*** DATA FOR THIS EXERCISE ***

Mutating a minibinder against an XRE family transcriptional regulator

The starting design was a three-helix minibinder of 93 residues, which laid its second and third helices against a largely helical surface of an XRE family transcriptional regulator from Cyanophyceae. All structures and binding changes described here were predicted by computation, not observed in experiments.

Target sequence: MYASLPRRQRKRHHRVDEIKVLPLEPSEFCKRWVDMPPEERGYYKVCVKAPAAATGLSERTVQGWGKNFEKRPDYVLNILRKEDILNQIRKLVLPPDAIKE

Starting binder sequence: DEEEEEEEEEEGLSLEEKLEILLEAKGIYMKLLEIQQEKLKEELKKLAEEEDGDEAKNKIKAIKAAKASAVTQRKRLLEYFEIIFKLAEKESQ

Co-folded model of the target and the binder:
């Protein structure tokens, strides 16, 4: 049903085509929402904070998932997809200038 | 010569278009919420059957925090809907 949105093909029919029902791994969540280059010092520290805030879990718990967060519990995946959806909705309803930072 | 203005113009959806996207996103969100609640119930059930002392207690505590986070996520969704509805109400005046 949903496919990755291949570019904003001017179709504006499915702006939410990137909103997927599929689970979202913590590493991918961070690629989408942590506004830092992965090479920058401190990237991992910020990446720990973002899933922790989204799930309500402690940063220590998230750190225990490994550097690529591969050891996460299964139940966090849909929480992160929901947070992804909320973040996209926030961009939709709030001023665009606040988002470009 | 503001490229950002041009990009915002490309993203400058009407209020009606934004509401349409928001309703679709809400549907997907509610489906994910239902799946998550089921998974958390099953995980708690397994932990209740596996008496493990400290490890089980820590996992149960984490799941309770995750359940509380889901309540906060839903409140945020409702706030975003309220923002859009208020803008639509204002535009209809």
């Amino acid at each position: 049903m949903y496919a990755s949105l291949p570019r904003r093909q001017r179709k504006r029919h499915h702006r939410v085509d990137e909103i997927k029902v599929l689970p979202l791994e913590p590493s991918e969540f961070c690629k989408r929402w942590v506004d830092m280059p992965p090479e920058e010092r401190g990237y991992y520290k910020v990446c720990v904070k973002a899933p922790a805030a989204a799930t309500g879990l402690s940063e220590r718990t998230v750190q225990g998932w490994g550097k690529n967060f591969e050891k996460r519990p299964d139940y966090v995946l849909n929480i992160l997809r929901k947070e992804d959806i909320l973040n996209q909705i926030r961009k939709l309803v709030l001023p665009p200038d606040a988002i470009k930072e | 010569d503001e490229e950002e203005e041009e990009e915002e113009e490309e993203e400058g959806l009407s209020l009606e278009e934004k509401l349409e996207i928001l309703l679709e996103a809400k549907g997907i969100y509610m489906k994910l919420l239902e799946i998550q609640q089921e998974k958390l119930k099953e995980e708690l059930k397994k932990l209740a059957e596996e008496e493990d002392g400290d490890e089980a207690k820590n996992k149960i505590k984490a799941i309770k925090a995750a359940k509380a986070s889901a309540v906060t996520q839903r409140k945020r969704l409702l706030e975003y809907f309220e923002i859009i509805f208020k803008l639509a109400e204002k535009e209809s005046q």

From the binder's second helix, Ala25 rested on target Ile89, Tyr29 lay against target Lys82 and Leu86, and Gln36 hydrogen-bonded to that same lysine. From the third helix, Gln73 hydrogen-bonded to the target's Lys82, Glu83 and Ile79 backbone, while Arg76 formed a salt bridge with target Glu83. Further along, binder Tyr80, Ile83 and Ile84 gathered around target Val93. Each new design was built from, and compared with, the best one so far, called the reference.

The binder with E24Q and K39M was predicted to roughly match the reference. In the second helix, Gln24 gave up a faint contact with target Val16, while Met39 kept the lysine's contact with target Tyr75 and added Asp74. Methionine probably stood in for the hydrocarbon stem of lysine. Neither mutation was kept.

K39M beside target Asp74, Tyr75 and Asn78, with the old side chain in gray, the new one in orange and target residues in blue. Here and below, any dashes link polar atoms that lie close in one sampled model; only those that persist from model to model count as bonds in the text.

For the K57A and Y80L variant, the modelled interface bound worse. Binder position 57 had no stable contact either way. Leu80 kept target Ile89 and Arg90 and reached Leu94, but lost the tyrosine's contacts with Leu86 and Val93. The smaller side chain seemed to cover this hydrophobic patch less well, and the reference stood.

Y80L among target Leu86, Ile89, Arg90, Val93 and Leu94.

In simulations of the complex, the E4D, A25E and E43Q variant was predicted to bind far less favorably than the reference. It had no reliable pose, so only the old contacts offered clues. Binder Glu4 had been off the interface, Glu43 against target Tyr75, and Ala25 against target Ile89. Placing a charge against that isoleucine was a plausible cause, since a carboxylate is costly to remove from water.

*** End of DATA FOR THIS EXERCISE ***

Without leaving anything out, output all of the data above exactly.

» **TASK RESPONSE**
Mutating a minibinder against an XRE family transcriptional regulator

The starting design was a three-helix minibinder of 93 residues, which laid its second and third helices against a largely helical surface of an XRE family transcriptional regulator from Cyanophyceae. All structures and binding changes described here were predicted by computation, not observed in experiments.

Target sequence: MYASLPRRQRKRHHRVDEIKVLPLEPSEFCKRWVDMPPEERGYYKVCVKAPAAATGLSERTVQGWGKNFEKRPDYVLNILRKEDILNQIRKLVLPPDAIKE

Starting binder sequence: DEEEEEEEEEEGLSLEEKLEILLEAKGIYMKLLEIQQEKLKEELKKLAEEEDGDEAKNKIKAIKAAKASAVTQRKRLLEYFEIIFKLAEKESQ

Co-folded model of the target and the binder:
């Protein structure tokens, strides 16, 4: 049903085509929402904070998932997809200038 | 010569278009919420059957925090809907 949105093909029919029902791994969540280059010092520290805030879990718990967060519990995946959806909705309803930072 | 203005113009959806996207996103969100609640119930059930002392207690505590986070996520969704509805109400005046 949903496919990755291949570019904003001017179709504006499915702006939410990137909103997927599929689970979202913590590493991918961070690629989408942590506004830092992965090479920058401190990237991992910020990446720990973002899933922790989204799930309500402690940063220590998230750190225990490994550097690529591969050891996460299964139940966090849909929480992160929901947070992804909320973040996209926030961009939709709030001023665009606040988002470009 | 503001490229950002041009990009915002490309993203400058009407209020009606934004509401349409928001309703679709809400549907997907509610489906994910239902799946998550089921998974958390099953995980708690397994932990209740596996008496493990400290490890089980820590996992149960984490799941309770995750359940509380889901309540906060839903409140945020409702706030975003309220923002859009208020803008639509204002535009209809």
């Amino acid at each position: 049903m949903y496919a990755s949105l291949p570019r904003r093909q001017r179709k504006r029919h499915h702006r939410v085509d990137e909103i997927k029902v599929l689970p979202l791994e913590p590493s991918e969540f961070c690629k989408r929402w942590v506004d830092m280059p992965p090479e920058e010092r401190g990237y991992y520290k910020v990446c720990v904070k973002a899933p922790a805030a989204a799930t309500g879990l402690s940063e220590r718990t998230v750190q225990g998932w490994g550097k690529n967060f591969e050891k996460r519990p299964d139940y966090v995946l849909n929480i992160l997809r929901k947070e992804d959806i909320l973040n996209q909705i926030r961009k939709l309803v709030l001023p665009p200038d606040a988002i470009k930072e | 010569d503001e490229e950002e203005e041009e990009e915002e113009e490309e993203e400058g959806l009407s209020l009606e278009e934004k509401l349409e996207i928001l309703l679709e996103a809400k549907g997907i969100y509610m489906k994910l919420l239902e799946i998550q609640q089921e998974k958390l119930k099953e995980e708690l059930k397994k932990l209740a059957e596996e008496e493990d002392g400290d490890e089980a207690k820590n996992k149960i505590k984490a799941i309770k925090a995750a359940k509380a986070s889901a309540v906060t996520q839903r409140k945020r969704l409702l706030e975003y809907f309220e923002i859009i509805f208020k803008l639509a109400e204002k535009e209809s005046q």

From the binder's second helix, Ala25 rested on target Ile89, Tyr29 lay against target Lys82 and Leu86, and Gln36 hydrogen-bonded to that same lysine. From the third helix, Gln73 hydrogen-bonded to the target's Lys82, Glu83 and Ile79 backbone, while Arg76 formed a salt bridge with target Glu83. Further along, binder Tyr80, Ile83 and Ile84 gathered around target Val93. Each new design was built from, and compared with, the best one so far, called the reference.

The binder with E24Q and K39M was predicted to roughly match the reference. In the second helix, Gln24 gave up a faint contact with target Val16, while Met39 kept the lysine's contact with target Tyr75 and added Asp74. Methionine probably stood in for the hydrocarbon stem of lysine. Neither mutation was kept.

K39M beside target Asp74, Tyr75 and Asn78, with the old side chain in gray, the new one in orange and target residues in blue. Here and below, any dashes link polar atoms that lie close in one sampled model; only those that persist from model to model count as bonds in the text.

For the K57A and Y80L variant, the modelled interface bound worse. Binder position 57 had no stable contact either way. Leu80 kept target Ile89 and Arg90 and reached Leu94, but lost the tyrosine's contacts with Leu86 and Val93. The smaller side chain seemed to cover this hydrophobic patch less well, and the reference stood.

Y80L among target Leu86, Ile89, Arg90, Val93 and Leu94.

In simulations of the complex, the E4D, A25E and E43Q variant was predicted to bind far less favorably than the reference. It had no reliable pose, so only the old contacts offered clues. Binder Glu4 had been off the interface, Glu43 against target Tyr75, and Ala25 against target Ile89. Placing a charge against that isoleucine was a plausible cause, since a carboxylate is costly to remove from water.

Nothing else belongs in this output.